Edited by
Professor Carine Van Lint, MD, PhD, University of Brussels (ULB), Belgium
Retroviruses are enveloped viruses with a capsid containing two copies of the viral genomic positive sense single-stranded RNA. Retroviruses are responsible for a broad range of diseases in animals and humans, the most common of which is the development of cancers.
Endogenous retroviruses are genomic sequences that originate from ancestral germ line infections by exogenous retroviruses and that have been captured by the host during the course of evolution.
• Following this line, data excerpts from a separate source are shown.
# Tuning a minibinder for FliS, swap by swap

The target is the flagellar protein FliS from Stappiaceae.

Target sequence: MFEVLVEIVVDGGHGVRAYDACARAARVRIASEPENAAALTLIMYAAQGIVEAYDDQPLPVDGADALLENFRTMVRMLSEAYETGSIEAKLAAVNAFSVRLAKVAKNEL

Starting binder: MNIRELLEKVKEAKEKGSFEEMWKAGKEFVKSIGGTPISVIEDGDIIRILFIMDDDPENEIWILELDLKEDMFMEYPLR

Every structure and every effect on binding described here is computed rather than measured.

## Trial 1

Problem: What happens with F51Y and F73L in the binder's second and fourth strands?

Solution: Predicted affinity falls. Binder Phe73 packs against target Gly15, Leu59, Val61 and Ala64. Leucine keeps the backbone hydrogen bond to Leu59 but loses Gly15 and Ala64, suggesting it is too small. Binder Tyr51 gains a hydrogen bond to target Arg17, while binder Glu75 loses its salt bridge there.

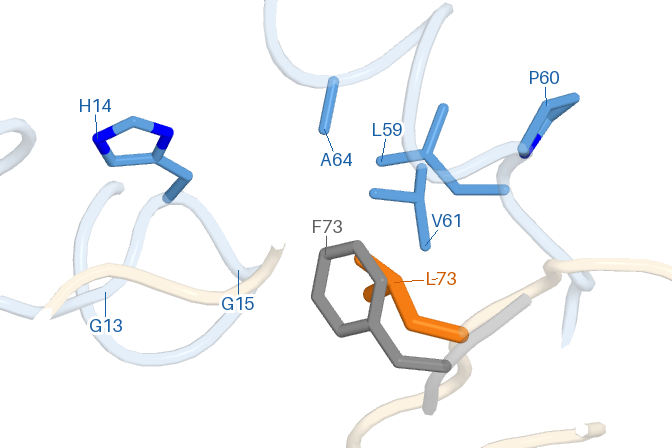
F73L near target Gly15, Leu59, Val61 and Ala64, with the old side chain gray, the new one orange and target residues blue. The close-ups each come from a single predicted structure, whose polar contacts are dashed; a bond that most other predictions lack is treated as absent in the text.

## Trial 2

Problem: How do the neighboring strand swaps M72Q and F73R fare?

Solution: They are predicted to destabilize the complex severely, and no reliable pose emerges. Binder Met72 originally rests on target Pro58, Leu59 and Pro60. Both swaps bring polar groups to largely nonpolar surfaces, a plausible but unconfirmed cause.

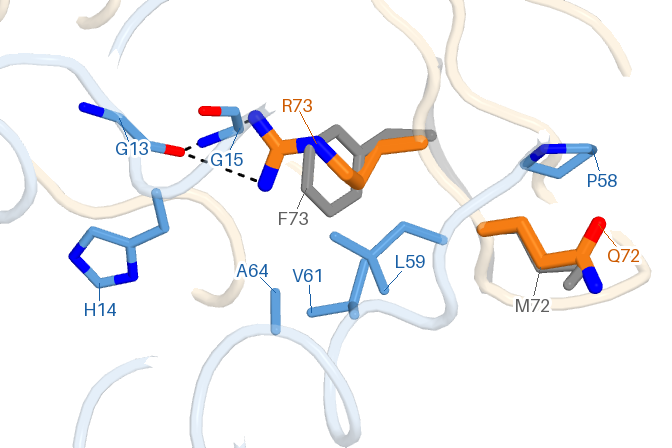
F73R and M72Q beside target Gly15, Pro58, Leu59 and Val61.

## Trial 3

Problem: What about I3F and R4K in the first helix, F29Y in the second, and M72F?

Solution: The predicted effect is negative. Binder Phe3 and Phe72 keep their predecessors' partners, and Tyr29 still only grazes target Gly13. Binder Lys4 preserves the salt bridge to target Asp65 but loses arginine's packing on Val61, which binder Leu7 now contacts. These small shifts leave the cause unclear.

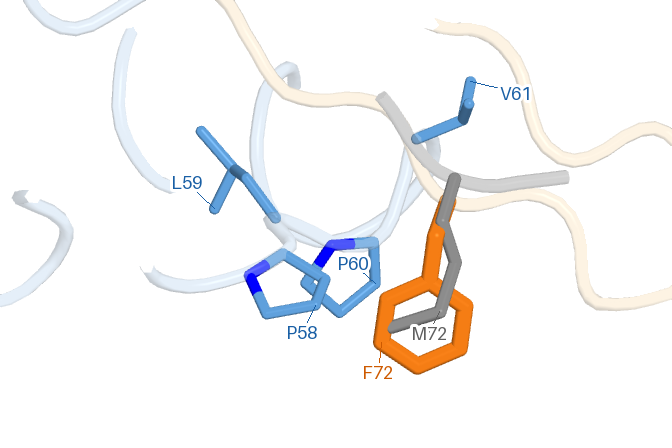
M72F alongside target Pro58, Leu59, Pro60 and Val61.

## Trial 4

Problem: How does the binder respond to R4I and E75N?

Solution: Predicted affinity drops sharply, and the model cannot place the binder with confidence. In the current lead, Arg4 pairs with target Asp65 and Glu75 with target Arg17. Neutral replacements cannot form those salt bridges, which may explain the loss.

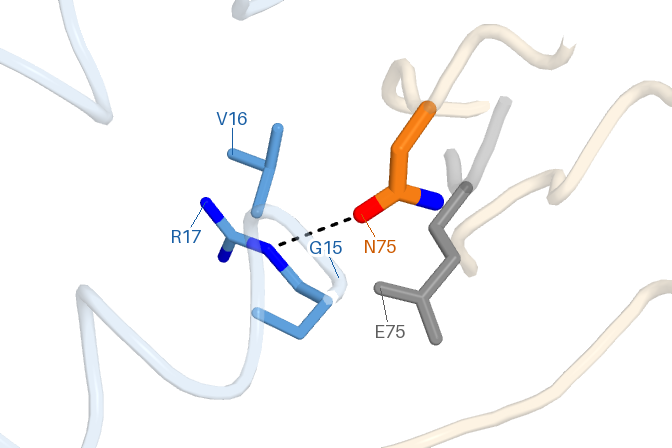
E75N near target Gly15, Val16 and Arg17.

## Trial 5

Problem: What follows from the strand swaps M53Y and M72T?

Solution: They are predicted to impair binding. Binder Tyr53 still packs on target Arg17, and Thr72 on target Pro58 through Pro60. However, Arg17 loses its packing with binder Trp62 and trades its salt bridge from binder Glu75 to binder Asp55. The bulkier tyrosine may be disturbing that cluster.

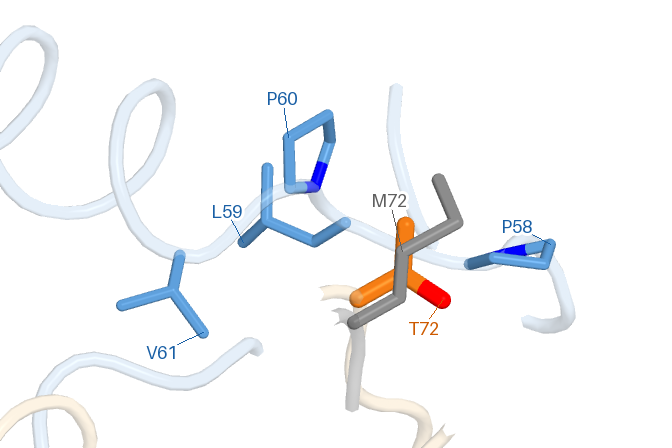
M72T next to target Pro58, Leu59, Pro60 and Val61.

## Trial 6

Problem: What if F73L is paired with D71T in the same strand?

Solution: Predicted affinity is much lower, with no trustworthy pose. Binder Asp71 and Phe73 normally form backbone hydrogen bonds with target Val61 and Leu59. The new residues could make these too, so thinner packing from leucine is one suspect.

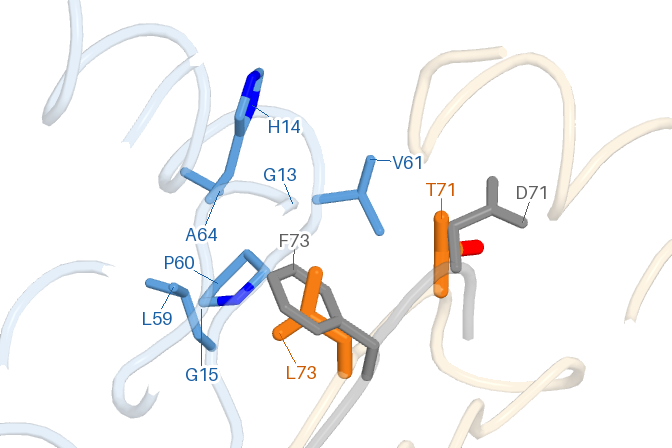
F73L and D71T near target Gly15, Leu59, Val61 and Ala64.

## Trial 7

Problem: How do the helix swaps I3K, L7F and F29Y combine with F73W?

Although most endogenous retroviruses are defective and transcriptionally silenced, some are still able to generate retroviral-like particles and proteins.
During infection by exogenous retroviruses, viral particles bind specifically to their target cells, the viral capsid crosses the plasma membrane. The viral RNA genome is retro-transcribed in double-stranded DNA which migrates to the nucleus where it becomes integrated into the cellular genome and packaged into chromatin as all cellular genes are. Retroviruses persist as long as the cell lives providing a mechanism for lifelong infection in the host. The viral long terminal repeats (LTRs), flanking the provirus, allow the synthesis of the viral genomic RNA by the cellular RNA polymerase II. Viral transcription comprises several steps (initiation, pausing, elongation, polyadenylation) and is preceded by multiple events (locus decondensation, nucleosomes remodeling, histones and DNA modifications). In addition to the RNA polymerase II and general transcription factors, negative and positive specific transcription factors are also involved in retroviral silencing and activation.
Infection by retroviruses is characterized by viral latency in infected cells and represents a major barrier to virus eradication. These features are thought to be due to the transcriptional repression of viral expression in vivo, but the molecular mechanisms involved in such repression are not fully elucidated. A better understanding of these mechanisms is critical to identify factors that could be utilized as targets for novel antiviral therapies.
This thematic series published in Retrovirology contain a collection of reviews describing the diversity and heterogeneity of the molecular mechanisms regulating transcription of different retroviruses, thereby revealing the virus-host interactions.
Articles will undergo the standard peer-review process of Retrovirology and are subject to all of the journal’s standard policies. Articles will be added to the Collection as they are published.
The Guest Editor has no competing interests with the submissions which they handle through the peer review process. The peer review of any submissions for which the Guest Editors have competing interests is handled by another Editorial Board Member who has no competing interests.